§ **ABOUT THIS TASK**: In the listing below, write out exactly each line from the first through the one containing "Predicted complex (target, then".

§ **EXERCISE INPUTS**:
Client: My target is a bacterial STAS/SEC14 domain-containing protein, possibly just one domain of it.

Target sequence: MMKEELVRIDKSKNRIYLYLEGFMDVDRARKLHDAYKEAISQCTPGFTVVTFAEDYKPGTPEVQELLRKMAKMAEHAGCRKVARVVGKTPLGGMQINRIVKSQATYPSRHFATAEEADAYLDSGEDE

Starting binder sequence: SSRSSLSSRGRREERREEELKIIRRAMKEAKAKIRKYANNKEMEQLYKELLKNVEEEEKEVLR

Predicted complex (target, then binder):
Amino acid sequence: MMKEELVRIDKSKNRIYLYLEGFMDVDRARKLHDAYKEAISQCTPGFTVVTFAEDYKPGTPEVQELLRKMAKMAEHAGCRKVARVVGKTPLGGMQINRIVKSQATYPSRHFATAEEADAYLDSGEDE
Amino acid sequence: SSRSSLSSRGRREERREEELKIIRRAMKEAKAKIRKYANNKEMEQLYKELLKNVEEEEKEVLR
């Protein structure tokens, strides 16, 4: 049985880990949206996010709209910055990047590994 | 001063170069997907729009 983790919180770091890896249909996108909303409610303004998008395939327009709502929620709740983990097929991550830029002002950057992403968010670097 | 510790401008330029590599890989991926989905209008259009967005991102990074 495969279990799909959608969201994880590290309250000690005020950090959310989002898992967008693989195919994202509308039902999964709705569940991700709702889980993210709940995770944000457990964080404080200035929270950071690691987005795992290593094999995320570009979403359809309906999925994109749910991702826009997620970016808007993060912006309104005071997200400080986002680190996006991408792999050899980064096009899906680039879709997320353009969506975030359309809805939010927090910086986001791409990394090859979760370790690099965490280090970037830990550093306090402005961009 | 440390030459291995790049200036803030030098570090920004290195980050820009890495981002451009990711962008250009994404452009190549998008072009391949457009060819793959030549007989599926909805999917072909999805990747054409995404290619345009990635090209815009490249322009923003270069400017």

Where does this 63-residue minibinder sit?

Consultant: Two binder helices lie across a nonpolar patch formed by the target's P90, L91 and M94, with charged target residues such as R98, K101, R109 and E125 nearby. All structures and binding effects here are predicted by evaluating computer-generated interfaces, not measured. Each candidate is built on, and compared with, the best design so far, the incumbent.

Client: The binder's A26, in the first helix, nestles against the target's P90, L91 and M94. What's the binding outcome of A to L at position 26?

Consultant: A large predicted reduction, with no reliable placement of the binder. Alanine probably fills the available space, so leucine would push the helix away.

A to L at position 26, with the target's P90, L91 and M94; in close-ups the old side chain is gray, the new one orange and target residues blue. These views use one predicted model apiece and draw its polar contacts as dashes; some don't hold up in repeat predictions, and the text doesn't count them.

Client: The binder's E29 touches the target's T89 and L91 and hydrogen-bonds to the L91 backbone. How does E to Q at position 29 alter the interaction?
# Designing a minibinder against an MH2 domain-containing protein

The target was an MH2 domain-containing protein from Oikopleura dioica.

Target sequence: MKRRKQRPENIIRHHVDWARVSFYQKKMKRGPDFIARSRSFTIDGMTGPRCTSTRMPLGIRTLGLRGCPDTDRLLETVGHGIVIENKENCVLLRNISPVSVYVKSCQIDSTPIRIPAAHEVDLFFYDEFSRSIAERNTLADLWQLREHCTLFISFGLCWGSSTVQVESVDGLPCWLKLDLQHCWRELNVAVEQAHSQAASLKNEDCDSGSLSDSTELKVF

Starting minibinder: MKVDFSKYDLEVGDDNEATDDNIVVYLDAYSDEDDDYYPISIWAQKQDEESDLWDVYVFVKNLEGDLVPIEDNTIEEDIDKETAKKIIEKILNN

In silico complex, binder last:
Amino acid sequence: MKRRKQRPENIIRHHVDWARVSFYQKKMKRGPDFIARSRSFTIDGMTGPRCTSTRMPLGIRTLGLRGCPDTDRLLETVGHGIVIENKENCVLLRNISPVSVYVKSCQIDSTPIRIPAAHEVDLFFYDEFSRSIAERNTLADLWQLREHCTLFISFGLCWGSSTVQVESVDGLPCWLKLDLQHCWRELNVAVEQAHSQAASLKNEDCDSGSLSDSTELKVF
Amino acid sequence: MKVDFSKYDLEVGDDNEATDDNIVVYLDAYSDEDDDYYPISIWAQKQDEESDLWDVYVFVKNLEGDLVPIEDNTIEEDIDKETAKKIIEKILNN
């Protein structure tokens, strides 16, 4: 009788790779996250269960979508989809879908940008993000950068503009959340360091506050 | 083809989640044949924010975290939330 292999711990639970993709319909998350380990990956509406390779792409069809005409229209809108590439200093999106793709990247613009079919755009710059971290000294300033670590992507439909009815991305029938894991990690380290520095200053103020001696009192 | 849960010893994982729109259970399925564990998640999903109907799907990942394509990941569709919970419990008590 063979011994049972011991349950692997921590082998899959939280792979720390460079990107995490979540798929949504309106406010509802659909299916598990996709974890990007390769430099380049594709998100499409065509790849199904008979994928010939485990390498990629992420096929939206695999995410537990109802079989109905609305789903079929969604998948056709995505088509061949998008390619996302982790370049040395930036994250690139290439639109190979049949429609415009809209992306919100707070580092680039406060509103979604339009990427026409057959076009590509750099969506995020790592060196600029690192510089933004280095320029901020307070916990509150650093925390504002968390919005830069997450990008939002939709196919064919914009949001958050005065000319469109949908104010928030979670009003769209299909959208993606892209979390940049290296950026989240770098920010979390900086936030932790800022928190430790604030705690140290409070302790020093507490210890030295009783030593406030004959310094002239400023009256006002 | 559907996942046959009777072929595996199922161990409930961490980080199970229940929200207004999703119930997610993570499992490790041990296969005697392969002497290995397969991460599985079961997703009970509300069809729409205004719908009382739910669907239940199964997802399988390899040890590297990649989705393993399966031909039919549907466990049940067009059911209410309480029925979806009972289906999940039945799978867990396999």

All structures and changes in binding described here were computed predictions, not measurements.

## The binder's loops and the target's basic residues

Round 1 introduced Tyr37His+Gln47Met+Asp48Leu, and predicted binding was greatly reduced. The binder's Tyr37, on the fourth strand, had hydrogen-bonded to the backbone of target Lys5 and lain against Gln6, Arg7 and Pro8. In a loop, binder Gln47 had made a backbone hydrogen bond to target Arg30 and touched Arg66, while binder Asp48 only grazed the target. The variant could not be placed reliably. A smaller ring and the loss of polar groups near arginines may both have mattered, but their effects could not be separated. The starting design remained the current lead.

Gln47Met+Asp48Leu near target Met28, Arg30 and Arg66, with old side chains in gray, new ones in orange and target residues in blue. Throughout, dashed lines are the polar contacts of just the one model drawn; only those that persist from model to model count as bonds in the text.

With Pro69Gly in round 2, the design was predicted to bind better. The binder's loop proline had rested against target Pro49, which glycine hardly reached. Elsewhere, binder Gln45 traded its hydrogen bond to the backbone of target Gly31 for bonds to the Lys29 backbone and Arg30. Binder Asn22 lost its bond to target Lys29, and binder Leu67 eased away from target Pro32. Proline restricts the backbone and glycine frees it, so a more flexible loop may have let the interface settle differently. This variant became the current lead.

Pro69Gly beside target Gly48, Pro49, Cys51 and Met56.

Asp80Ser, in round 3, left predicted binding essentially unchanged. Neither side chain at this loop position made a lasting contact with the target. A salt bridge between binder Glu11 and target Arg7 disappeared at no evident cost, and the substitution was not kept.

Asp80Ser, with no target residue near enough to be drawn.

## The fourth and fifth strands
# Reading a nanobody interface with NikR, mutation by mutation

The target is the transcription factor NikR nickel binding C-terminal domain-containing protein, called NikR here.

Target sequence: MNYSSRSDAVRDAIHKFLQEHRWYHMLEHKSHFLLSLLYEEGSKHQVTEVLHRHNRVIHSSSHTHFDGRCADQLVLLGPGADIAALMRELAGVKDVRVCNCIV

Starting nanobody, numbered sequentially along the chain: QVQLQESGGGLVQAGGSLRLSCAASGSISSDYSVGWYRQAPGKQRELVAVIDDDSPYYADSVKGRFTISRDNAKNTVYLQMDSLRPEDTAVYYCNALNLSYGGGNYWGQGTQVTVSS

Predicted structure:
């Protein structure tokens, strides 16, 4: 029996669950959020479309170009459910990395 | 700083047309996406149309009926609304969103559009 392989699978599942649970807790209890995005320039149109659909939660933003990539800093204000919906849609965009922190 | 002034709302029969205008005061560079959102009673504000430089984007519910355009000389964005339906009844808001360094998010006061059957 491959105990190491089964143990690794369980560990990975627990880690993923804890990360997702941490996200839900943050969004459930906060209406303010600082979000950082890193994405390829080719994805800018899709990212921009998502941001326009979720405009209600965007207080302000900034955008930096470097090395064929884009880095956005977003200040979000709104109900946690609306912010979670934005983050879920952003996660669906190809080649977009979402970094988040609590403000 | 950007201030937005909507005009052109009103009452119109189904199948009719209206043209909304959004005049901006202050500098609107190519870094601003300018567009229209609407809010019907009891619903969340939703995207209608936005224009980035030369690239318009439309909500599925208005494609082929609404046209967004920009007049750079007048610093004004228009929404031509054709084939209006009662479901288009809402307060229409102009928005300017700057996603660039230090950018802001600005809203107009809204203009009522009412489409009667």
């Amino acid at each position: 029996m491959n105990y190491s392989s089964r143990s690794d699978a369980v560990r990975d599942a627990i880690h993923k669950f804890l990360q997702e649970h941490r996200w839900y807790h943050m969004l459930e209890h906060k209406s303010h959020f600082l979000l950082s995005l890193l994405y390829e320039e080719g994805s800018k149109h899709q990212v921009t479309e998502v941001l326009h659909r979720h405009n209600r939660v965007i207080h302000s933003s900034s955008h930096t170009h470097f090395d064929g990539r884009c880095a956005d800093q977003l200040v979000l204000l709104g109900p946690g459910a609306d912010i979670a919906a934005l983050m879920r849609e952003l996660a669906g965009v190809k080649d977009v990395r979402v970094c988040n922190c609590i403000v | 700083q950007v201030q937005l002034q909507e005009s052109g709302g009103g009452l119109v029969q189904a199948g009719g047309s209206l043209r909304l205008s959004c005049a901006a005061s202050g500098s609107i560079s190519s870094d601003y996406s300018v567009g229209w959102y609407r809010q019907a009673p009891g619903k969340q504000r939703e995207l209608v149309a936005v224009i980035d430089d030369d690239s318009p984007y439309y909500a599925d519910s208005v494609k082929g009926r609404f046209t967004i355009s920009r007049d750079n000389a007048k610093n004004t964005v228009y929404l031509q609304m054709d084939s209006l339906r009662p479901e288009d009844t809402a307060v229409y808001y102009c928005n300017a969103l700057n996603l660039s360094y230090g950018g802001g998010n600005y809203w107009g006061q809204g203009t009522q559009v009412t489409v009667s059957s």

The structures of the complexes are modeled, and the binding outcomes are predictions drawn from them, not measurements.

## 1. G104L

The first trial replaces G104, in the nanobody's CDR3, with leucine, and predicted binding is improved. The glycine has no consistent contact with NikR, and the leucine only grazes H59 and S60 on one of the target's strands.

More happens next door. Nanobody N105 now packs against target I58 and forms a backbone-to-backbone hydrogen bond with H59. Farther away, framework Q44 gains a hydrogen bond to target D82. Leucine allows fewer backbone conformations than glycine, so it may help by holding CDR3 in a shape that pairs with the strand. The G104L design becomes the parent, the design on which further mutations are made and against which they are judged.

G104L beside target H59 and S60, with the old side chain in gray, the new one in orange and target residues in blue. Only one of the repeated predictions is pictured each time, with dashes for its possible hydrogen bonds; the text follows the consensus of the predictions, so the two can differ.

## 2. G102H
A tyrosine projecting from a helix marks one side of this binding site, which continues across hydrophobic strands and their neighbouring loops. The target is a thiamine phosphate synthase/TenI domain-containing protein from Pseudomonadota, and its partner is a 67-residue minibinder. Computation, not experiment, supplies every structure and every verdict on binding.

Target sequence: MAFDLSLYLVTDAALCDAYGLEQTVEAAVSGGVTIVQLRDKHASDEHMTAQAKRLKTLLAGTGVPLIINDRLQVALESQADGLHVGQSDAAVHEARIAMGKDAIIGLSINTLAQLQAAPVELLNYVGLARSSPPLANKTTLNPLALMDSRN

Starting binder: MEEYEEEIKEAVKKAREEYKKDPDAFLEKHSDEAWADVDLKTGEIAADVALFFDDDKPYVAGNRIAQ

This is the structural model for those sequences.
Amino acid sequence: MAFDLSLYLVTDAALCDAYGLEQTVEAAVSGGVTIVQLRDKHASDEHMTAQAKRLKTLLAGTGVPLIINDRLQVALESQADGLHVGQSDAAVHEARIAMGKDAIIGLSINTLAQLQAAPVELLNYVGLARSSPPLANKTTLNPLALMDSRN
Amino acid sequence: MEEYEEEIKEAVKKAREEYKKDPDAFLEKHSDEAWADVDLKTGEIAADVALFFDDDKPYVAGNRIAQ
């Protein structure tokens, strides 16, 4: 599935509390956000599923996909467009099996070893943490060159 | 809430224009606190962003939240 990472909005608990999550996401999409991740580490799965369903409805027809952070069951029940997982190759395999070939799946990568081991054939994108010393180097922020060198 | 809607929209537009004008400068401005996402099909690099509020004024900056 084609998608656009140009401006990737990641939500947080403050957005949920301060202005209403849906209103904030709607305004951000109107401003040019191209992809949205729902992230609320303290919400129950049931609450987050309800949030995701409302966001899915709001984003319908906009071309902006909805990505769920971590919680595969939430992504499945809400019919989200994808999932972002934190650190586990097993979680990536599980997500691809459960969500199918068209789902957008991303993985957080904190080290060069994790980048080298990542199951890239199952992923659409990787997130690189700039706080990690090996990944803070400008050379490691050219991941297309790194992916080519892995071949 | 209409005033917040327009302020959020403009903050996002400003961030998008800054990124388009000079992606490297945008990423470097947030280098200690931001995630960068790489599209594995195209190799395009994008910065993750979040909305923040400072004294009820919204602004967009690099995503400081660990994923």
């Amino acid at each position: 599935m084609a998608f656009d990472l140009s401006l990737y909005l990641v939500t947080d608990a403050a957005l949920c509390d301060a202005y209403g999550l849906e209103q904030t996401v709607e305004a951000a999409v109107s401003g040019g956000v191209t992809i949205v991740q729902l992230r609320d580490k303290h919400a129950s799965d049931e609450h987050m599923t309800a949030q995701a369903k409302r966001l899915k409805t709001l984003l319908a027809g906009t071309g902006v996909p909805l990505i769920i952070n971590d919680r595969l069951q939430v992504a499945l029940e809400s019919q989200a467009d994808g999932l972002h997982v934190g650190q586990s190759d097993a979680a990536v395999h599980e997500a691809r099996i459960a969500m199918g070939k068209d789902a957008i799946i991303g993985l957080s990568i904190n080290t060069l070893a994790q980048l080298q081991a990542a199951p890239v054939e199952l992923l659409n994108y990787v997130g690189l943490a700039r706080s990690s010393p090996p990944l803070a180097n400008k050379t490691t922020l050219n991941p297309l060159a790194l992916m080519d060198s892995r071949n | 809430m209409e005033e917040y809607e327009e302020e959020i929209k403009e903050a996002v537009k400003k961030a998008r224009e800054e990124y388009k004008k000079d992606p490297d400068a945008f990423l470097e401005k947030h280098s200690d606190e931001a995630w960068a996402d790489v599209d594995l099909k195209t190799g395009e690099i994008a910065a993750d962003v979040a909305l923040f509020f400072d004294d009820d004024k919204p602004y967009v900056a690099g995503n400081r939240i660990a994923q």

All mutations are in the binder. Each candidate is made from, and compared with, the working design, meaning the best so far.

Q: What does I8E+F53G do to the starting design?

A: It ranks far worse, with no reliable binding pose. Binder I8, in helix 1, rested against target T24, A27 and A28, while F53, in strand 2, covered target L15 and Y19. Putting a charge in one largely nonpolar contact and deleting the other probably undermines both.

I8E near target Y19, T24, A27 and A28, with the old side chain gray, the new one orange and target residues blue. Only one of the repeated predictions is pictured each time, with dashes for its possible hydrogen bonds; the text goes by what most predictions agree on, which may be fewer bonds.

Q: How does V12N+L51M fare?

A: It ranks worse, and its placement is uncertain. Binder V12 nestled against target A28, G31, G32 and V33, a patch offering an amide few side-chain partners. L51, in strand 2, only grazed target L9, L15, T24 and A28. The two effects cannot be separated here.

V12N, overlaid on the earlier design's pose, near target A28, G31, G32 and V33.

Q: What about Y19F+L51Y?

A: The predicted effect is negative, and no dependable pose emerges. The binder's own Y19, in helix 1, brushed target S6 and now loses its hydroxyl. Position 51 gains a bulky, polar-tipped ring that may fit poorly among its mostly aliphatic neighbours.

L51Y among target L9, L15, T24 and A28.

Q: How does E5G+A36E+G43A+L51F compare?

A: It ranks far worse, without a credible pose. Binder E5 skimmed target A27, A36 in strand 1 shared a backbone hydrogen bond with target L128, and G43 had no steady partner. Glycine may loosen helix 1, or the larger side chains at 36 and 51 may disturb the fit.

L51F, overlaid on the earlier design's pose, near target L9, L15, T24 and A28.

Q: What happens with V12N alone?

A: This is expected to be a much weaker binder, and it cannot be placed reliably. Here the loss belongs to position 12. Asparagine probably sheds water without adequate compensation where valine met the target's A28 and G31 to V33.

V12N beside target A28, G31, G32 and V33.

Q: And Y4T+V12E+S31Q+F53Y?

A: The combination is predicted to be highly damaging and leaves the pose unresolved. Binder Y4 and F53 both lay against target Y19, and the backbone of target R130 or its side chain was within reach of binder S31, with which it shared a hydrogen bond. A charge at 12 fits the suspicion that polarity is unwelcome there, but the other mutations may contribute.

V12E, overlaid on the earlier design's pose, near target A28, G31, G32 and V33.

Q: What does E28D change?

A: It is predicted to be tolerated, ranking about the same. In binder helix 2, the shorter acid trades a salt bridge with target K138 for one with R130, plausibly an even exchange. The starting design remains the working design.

§ **SOLUTION TO THE PROBLEM**:
Client: My target is a bacterial STAS/SEC14 domain-containing protein, possibly just one domain of it.

Target sequence: MMKEELVRIDKSKNRIYLYLEGFMDVDRARKLHDAYKEAISQCTPGFTVVTFAEDYKPGTPEVQELLRKMAKMAEHAGCRKVARVVGKTPLGGMQINRIVKSQATYPSRHFATAEEADAYLDSGEDE

Starting binder sequence: SSRSSLSSRGRREERREEELKIIRRAMKEAKAKIRKYANNKEMEQLYKELLKNVEEEEKEVLR

Predicted complex (target, then binder):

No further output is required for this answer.